Unfortunately for him, the Sonnen fight served to completely undo a lot of what he’d accomplished. The American hero, that the UFC has so obviously been behind, was left battered and bruised after being outwrestled and choked out in a little over a round.
Not exactly what the company was hoping for. Probably even less so what Stann was hoping for.
However it really begs the question: was Brian Stann fool’s gold all along?
If you look at his UFC matchups since dropping to middleweight, most of them have been favourable. That’s not an attack or designed to be abrasive, it’s reality. Look at the list:
Mike Massenzio, a guy who has been hanging on like grim death just to stay on the roster. Stann finished him via triangle, establishing his ground game against a guy who likely only knew of triangles from math and music before being caught in one.
Chris Leben, the come-forward-no-matter-what slugger that Stann politely called out in an earlier effort to fight a name guy and get on the map. Mission accomplished, as he stopped Leben early in the first round. Still, it’s a guy you knew wouldn’t test anything other than his standup, and it made him look good in a big way.
Jorge Santiago, a fresh face with decent standup but without the durability to take Stann’s considerable punching power. Also enough hubris to try and fight fire with fire instead of fighting smart, which is what led to him being steamrolled by the former Marine.
So really, when you put him in there against Sonnen it was no wonder that he’d catch a beating.
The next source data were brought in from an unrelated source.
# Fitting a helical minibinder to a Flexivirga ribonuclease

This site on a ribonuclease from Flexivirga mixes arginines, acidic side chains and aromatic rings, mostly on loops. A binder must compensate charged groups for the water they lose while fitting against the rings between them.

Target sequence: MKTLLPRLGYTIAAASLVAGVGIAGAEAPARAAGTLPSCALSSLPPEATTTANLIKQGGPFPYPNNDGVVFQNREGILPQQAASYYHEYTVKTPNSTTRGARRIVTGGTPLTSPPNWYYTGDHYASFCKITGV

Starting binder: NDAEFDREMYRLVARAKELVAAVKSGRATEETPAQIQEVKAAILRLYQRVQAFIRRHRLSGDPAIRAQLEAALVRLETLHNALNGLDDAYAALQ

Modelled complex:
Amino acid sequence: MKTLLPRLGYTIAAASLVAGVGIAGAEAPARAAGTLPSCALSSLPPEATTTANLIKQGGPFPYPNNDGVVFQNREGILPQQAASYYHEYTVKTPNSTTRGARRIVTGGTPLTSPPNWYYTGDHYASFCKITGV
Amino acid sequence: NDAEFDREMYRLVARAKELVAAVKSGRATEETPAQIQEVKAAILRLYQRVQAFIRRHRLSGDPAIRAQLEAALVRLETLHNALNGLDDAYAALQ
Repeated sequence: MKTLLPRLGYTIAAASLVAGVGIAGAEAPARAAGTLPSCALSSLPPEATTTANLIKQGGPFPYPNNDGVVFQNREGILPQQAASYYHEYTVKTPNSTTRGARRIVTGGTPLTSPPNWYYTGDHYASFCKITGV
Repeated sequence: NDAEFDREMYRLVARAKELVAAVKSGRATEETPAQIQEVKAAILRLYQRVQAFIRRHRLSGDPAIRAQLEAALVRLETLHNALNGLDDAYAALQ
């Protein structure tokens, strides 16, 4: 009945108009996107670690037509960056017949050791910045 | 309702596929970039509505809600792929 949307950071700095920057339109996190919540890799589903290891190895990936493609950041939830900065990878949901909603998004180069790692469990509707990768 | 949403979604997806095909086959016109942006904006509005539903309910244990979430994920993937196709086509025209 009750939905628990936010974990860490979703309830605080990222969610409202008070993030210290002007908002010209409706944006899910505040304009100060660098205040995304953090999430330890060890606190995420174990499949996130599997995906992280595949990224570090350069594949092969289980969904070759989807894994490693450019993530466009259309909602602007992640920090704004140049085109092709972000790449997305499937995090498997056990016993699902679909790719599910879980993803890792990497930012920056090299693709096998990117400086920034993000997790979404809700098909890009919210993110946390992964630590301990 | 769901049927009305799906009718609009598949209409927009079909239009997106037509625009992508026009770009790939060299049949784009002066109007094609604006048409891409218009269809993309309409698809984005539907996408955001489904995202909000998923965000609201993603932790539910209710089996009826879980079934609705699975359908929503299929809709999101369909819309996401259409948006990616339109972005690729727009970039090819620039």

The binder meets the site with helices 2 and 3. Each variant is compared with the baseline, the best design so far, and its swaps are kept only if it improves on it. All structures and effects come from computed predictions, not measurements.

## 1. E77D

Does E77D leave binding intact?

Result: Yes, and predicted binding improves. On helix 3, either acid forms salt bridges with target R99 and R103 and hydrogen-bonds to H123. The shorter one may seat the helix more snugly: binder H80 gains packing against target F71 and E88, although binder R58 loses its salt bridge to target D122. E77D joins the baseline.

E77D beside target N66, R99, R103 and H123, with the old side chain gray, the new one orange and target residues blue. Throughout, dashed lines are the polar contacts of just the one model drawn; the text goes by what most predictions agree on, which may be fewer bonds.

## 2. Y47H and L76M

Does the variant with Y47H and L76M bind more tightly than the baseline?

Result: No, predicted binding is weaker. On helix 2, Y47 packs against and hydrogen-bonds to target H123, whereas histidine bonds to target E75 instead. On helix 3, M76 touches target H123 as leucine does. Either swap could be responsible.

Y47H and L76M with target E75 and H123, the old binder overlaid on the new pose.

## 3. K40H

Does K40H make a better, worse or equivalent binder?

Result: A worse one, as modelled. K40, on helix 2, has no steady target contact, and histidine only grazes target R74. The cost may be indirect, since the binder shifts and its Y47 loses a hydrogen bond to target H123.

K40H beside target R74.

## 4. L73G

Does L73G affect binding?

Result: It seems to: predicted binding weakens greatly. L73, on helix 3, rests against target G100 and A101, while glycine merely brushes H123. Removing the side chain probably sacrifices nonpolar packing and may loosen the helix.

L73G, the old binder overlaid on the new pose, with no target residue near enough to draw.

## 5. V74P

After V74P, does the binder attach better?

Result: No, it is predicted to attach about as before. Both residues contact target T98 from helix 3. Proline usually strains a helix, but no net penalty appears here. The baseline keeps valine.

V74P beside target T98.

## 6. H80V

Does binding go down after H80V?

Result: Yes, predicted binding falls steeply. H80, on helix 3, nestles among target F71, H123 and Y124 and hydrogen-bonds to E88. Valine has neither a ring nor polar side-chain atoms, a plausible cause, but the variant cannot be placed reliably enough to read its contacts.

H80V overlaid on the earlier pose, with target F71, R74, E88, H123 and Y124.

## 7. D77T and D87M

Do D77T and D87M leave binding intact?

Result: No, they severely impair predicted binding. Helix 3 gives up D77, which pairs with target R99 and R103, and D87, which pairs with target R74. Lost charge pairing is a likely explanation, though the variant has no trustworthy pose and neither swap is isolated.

He seems like a good guy, and is unquestionably a great ambassador for the sport, but his accomplishments on the battlefield perhaps accounted for him being rushed along a little, just as much as those in the octagon did.
Everyone likes a good story, and Brian Stann is that. He’s the type of guy who is seemingly good at everything he does, and people respect his abilities no matter what they’re being applied to. In this case, he still has respect in his ongoing pursuit of success in MMA, but he’s further away than people realize.
Brian Stann was fool’s gold going into UFC 136. It was proven when he was so thoroughly outclassed by a man many consider to be nipping at Anderson Silva’s heels as best middleweight in the world. People—the UFC included—thought Stann was better than he was, and that injustice cost him a sound beating and a big loss.
He needs to get back in the gym and work on his wrestling and ground game, and then get matched up with a guy who can test it without the relentlessness and ferocity of Sonnen. Demian Maia comes to mind as a guy who makes a lot of sense, but there are others as well.
It was too far, too fast for Stann in the past year, and Saturday night officially marked the stopping point of that journey. Like most, I look forward to the reset that will follow, and the evolution he’ll go through to become better.